* **Exercise**:
What is the number of lines below that contain the word "model"? Respond with that number alone.

─── Material to process ───

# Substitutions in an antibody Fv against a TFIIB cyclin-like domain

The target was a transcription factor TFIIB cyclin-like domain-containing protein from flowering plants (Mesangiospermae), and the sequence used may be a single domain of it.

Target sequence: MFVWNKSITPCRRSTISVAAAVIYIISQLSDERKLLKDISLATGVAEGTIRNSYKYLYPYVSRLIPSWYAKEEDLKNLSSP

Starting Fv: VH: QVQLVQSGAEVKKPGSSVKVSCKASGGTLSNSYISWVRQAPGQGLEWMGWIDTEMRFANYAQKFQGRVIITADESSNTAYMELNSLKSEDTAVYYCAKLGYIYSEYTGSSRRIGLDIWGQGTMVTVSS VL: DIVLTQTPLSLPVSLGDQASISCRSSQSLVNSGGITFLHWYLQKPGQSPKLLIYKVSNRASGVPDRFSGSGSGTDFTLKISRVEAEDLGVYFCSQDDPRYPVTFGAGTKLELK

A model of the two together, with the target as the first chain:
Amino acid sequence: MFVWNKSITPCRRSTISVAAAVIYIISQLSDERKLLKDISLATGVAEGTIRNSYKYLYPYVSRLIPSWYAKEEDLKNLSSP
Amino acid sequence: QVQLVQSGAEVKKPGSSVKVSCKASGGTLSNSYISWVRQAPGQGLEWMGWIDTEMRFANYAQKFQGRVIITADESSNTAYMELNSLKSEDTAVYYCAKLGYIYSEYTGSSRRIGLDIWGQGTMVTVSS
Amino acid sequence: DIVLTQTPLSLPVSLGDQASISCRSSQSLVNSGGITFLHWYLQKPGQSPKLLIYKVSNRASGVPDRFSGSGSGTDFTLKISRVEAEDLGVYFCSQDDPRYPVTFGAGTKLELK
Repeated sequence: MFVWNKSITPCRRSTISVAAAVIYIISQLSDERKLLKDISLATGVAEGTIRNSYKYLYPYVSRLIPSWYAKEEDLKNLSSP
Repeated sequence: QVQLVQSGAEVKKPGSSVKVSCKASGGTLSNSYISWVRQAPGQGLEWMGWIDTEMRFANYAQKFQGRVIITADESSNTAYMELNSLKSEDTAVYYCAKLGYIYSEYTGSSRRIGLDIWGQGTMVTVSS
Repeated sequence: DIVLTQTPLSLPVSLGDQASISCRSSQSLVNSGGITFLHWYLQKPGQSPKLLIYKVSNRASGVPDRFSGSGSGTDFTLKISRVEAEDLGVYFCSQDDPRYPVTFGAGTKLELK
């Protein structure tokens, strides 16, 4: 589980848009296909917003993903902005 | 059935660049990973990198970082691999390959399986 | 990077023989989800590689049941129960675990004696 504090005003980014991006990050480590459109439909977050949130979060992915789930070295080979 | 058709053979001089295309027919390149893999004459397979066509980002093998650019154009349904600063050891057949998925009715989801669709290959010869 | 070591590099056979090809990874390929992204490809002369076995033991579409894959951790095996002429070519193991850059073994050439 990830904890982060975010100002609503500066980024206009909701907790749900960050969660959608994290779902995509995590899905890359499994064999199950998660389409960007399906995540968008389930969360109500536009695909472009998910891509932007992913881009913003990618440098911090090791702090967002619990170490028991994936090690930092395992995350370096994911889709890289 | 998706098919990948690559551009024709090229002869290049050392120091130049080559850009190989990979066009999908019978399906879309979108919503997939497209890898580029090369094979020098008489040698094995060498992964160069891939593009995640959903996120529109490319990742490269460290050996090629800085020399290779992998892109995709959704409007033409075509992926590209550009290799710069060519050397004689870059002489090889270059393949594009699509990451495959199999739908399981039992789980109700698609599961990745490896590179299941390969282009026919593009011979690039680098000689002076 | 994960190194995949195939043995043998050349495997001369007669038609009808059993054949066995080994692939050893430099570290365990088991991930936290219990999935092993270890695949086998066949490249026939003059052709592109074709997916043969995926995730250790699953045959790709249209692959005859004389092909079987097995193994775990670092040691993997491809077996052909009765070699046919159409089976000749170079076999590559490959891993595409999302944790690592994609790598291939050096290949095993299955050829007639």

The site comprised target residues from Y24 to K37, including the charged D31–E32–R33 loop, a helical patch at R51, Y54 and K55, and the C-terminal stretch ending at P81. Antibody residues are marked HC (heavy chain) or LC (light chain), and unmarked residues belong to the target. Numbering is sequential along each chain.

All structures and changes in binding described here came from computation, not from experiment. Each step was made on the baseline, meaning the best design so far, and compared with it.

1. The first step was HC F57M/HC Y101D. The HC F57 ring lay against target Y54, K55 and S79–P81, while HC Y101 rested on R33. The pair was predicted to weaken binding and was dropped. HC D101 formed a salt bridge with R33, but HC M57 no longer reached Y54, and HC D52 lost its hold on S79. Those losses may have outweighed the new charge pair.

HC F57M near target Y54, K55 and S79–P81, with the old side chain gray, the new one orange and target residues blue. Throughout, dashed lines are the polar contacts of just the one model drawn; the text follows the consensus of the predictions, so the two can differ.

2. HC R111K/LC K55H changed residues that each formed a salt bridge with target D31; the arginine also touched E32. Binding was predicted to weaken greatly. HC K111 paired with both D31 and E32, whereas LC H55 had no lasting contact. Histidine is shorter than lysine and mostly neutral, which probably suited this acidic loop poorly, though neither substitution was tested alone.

───

* **Written answer**:
2